Ultimately, the company paid $28.5 million to settle a class action lawsuit.
In another notorious instance, the pharmaceutical company Eli Lilly came under fire in 1996 for its practice of recruiting homeless alcoholics to a drug testing operation in Indianapolis. A company executive defended the action, saying the recruits were participating for altruistic reasons.
According to Cosgrove, Prism has measures in place to prevent such abuses. Among other things, volunteers are required to demonstrate proof of residency.
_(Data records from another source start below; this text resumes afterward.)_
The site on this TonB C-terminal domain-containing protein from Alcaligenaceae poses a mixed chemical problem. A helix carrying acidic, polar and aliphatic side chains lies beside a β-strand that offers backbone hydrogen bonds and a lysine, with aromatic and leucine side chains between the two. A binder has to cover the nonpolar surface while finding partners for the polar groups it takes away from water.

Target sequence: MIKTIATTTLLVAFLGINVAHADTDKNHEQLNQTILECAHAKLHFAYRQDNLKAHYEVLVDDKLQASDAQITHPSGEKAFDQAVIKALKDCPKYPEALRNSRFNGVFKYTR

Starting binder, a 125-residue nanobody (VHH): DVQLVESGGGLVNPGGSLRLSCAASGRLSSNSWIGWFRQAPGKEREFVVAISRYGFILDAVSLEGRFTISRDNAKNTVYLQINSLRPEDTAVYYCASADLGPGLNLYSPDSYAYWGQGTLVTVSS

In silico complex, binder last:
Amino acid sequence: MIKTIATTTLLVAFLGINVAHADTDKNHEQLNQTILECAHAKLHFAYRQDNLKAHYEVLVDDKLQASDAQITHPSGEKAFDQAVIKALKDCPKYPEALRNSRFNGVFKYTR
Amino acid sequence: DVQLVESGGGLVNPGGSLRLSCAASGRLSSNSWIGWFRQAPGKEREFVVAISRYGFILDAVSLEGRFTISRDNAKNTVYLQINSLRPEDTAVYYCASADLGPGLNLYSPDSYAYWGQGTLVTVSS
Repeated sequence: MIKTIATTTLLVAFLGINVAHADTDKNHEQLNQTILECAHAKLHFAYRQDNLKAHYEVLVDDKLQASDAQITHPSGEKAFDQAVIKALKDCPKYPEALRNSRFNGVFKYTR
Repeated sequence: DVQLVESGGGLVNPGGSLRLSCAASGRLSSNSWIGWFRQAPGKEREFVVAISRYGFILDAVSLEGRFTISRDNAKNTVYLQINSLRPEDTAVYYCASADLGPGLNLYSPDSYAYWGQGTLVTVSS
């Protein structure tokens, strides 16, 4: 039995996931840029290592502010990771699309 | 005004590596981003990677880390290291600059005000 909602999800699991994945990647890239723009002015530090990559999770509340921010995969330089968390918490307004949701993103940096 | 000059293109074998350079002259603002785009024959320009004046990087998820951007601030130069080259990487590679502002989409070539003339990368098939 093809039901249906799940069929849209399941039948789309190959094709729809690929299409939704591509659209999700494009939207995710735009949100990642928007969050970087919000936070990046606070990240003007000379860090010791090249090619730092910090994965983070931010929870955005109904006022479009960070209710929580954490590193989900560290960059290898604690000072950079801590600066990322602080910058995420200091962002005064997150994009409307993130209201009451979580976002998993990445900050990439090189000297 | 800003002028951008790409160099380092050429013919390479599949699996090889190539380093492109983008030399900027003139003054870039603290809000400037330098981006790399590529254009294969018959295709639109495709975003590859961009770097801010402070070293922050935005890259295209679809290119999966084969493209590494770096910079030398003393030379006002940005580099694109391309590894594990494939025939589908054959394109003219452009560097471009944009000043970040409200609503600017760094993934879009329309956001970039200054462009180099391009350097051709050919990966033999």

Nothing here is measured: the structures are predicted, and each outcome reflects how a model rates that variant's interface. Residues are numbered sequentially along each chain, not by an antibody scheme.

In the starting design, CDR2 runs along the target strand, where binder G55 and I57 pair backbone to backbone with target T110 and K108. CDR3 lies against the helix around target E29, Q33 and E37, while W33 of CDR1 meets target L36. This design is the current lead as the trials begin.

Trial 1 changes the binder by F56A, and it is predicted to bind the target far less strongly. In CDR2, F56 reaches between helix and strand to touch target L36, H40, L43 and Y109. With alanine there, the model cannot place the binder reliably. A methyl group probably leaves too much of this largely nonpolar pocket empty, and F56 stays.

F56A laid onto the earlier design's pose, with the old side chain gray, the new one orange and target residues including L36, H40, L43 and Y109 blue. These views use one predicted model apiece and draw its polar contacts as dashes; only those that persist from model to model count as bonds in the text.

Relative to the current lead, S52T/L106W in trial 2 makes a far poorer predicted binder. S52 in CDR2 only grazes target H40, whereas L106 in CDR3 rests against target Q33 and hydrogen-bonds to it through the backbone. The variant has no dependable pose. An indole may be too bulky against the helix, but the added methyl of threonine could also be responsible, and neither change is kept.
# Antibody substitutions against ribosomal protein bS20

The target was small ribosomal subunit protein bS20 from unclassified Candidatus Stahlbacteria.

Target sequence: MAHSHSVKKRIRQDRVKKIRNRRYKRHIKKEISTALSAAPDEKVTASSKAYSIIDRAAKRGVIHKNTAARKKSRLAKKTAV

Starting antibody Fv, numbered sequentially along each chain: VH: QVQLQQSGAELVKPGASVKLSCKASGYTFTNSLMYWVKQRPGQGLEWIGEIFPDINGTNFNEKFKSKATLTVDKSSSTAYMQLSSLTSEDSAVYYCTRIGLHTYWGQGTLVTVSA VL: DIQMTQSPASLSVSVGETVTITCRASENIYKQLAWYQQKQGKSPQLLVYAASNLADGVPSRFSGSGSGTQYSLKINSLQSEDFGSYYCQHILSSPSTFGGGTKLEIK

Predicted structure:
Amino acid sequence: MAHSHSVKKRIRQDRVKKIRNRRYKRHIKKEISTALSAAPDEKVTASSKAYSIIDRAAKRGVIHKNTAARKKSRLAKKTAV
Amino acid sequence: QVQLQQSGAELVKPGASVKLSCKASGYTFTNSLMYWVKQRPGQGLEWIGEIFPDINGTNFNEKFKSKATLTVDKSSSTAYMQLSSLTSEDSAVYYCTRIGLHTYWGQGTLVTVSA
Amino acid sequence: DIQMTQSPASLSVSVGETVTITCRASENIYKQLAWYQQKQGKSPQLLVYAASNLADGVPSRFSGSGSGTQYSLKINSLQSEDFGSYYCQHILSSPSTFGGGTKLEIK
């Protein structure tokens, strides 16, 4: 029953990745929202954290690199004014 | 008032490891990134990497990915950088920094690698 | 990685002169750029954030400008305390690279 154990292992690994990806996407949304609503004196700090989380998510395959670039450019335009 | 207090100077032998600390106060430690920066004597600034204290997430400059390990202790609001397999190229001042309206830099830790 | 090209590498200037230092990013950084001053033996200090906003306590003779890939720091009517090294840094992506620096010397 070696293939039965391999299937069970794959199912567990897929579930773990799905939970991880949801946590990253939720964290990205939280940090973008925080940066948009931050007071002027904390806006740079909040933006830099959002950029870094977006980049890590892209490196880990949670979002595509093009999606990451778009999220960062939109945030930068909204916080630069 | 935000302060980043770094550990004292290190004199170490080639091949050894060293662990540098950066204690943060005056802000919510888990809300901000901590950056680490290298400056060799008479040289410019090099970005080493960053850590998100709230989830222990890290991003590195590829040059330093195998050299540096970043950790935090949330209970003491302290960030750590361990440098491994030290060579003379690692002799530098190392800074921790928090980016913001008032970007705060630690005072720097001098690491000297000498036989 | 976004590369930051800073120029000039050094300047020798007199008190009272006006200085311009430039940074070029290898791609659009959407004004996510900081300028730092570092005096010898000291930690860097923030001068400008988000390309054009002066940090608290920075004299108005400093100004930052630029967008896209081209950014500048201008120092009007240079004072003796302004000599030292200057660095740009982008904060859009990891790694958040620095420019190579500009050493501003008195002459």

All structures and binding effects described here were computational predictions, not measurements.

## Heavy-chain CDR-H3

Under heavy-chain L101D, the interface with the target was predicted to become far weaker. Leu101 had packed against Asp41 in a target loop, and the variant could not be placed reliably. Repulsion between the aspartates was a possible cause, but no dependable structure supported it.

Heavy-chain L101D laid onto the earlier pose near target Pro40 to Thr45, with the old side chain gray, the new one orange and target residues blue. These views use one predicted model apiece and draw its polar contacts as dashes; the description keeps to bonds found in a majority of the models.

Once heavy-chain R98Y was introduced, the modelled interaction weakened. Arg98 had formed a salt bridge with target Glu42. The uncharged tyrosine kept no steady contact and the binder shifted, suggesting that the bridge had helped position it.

And to reduce the likelihood of professional guinea pigging — which can foul research results if volunteers enroll in too many tests — Prism only takes volunteers from within 100 mile radius.
Cosgrove declined to comment on the larger ethical question of paying healthy people to participate in potentially harmful drug studies, saying only the company adheres to legal and industry standards.
He is not alone in that apparent ambivalence about the practice. While critical of both private businesses and government, Shamoo, who has studied the industry for decades, said he hasn’t made up his mind.
“We live in a capitalist country. Poor people need income. The majority [of volunteers], especially in phase one clinical trials, do this for money,” Shamoo said. And while that creates the possibility of exploitation, Shamoo noted that participation of paid volunteers is critical to medical progress.
“All drug development would stop without them,” he said. “Who would volunteer? Why would they?”
Mike Mosedale, who has written for City Pages and newspapers in Connecticut, Wisconsin and California, reports on the environment, Indian affairs and other topics.